The other argument against killing is based on natural law. But we -- many good Catholics included -- need to realize that natural law does not mean "plain obvious moral sense," and it does not mean contract. Natural law, as it comes to us from the Catholic tradition, means that nature is normative, that we live in accord with how God made things. We respect, for example, the divine creation of motherhood, by which a mother is inseparably bound to her child. This isn't imposed from the outside: mother's are happier when they live according to their nature, and mothers who abort their children are always torn apart by it. So in a sense, it is common sense: it doesn't take a genius to see that killing your children is not good for mothers.

But nonetheless, ultimately natural law hinges on more than judgments of expedience. The reason we don't kill babies is because it is wrong. It is wrong because it violates our natures -- but it violates our natures because we have natures, and we have natures because we are a product, not of random evolution, but of the wise providence of God. You don't need to think of God every time you evoke natural law, but without God, natural law falls apart.
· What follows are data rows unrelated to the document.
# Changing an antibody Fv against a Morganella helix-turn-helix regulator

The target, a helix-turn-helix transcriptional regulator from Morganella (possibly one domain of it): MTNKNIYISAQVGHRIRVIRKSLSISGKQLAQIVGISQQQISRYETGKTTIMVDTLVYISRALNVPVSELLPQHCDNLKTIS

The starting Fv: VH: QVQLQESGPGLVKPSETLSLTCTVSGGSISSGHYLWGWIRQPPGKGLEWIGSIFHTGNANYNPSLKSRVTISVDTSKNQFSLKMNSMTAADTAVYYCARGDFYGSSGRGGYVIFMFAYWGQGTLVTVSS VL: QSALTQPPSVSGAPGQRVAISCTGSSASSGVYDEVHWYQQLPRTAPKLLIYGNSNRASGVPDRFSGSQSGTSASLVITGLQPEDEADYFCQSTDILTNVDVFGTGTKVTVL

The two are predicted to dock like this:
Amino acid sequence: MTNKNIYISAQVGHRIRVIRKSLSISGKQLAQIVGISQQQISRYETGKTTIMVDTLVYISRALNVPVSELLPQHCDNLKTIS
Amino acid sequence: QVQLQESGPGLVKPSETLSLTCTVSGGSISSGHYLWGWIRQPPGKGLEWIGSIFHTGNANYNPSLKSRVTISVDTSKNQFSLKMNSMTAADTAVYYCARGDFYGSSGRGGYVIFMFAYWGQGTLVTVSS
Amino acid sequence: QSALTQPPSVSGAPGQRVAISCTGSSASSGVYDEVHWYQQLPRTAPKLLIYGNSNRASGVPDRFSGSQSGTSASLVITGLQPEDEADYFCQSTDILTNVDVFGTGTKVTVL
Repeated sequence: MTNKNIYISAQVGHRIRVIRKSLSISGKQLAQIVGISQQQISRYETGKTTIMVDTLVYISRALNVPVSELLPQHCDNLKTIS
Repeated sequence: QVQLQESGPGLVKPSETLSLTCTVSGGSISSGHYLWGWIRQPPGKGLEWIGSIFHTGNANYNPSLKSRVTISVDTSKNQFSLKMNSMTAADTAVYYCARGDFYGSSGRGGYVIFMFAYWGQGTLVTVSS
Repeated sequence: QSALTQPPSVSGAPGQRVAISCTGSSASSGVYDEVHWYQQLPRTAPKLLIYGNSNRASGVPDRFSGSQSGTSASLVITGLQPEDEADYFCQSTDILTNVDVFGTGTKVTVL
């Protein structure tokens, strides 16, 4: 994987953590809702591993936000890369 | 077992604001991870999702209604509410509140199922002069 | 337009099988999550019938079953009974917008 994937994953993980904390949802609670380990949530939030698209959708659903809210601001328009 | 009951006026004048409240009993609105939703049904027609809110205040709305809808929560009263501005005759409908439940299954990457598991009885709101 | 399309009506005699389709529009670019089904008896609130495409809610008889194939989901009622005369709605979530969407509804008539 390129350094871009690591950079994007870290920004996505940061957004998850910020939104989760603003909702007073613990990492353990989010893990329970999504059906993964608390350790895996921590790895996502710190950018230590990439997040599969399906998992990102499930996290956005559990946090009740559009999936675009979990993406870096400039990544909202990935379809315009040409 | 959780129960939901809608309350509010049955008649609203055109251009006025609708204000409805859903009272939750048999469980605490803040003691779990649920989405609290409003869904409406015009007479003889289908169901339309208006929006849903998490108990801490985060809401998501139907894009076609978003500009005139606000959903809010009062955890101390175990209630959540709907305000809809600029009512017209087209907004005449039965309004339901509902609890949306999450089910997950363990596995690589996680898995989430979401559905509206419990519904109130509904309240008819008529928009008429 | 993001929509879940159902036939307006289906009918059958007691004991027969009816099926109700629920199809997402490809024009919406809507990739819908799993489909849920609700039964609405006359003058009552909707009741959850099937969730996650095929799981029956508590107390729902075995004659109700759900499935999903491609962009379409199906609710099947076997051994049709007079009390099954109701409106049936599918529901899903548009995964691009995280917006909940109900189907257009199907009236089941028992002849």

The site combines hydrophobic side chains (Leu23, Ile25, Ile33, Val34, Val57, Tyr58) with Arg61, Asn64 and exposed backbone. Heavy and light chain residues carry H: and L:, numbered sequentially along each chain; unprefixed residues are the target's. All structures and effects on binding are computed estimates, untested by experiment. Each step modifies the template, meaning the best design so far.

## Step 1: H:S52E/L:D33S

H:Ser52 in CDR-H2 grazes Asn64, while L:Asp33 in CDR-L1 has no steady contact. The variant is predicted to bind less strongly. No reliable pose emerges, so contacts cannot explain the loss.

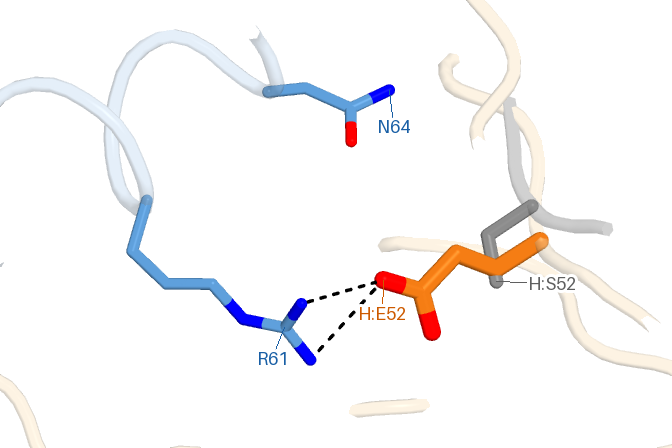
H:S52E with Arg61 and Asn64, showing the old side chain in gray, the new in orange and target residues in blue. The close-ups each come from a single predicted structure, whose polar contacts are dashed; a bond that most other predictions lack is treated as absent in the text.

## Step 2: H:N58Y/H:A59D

It is not a coincidence that the people pushing for the rights of the weakest are the people who believe in a provident God, and the opposite side keeps God at a distance. Nor is it a coincidence that our culture of individual rights grew up out of Christianity. Individual rights is not obvious. It's nice; it feels good; but in the end, without the animating principle of divine faith, individual rights begins to give way to me first.
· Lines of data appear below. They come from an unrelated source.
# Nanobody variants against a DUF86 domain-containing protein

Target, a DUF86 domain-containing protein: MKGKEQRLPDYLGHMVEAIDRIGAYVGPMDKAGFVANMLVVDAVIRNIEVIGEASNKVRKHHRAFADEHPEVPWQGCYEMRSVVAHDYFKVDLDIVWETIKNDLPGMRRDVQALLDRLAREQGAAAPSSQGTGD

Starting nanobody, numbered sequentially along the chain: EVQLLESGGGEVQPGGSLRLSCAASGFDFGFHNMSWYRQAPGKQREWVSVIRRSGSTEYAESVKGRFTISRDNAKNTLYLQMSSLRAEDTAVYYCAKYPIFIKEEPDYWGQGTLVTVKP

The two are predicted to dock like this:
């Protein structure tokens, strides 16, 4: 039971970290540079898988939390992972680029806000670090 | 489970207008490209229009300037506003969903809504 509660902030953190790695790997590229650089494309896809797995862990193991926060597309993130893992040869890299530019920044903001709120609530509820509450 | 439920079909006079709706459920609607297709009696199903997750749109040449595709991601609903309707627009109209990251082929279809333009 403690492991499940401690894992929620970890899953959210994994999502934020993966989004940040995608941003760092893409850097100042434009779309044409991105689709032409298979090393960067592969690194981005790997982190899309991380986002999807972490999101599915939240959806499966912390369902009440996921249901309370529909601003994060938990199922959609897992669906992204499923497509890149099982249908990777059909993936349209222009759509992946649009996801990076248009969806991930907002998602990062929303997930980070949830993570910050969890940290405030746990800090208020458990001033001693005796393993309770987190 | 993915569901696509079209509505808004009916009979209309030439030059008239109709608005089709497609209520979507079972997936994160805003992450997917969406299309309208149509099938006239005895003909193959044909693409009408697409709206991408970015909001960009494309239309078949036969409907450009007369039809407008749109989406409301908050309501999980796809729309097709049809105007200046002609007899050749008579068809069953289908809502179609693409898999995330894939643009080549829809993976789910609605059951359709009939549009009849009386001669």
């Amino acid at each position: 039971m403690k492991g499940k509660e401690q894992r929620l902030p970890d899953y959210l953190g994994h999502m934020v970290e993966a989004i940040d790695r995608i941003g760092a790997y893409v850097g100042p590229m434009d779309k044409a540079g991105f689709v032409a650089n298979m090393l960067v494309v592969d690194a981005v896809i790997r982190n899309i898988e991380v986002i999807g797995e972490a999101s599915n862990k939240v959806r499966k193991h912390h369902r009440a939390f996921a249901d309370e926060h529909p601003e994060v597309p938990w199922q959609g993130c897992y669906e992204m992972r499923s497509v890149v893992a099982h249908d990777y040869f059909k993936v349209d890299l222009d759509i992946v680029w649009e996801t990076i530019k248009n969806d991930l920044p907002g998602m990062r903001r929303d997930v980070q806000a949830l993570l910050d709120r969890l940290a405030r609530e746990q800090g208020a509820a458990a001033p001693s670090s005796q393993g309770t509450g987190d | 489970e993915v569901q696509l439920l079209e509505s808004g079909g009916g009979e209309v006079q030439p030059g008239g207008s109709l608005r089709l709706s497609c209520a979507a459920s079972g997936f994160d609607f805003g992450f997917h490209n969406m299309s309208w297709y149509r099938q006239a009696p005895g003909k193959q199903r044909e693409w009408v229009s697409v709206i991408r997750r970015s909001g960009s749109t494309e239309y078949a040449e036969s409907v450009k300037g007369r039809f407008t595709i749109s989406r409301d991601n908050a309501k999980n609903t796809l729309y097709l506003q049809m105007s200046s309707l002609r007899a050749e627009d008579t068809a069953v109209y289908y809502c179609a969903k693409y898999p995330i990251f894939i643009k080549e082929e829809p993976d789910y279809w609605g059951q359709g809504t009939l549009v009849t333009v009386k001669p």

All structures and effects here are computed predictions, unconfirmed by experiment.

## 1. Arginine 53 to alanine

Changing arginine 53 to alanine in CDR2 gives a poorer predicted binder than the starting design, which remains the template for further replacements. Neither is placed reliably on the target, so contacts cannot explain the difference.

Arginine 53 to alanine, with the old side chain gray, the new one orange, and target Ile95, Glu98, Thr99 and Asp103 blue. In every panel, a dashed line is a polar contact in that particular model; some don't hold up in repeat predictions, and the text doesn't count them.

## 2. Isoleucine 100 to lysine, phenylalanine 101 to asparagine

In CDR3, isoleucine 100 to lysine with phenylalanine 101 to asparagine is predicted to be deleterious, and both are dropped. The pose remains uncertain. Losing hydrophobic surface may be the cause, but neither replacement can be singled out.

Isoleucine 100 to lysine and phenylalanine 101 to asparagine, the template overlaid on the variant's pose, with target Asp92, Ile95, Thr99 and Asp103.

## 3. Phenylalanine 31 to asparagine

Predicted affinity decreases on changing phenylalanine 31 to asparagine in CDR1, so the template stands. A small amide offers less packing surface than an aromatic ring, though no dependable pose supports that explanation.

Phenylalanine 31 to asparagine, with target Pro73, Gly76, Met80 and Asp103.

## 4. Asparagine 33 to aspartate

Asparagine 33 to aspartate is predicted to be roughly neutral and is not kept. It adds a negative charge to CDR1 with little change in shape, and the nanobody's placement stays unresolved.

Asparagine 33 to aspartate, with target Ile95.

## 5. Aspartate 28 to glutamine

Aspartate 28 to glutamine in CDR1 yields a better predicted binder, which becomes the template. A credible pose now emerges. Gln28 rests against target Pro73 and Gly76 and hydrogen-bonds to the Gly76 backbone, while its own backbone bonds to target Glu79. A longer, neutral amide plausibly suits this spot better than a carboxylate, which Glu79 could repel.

When Catholics talk about abortion, they shouldn't say, "it's just blatantly obvious from the DNA that this is a person deserving respect." They should say, "you're damned right that my respect for the person comes from my faith. Here's why I believe in human dignity. Why do you? Can you give a better account? Can you explain why you have any rights at all? Until you do, don't tell me to keep my faith out of politics. I care for you because of my faith."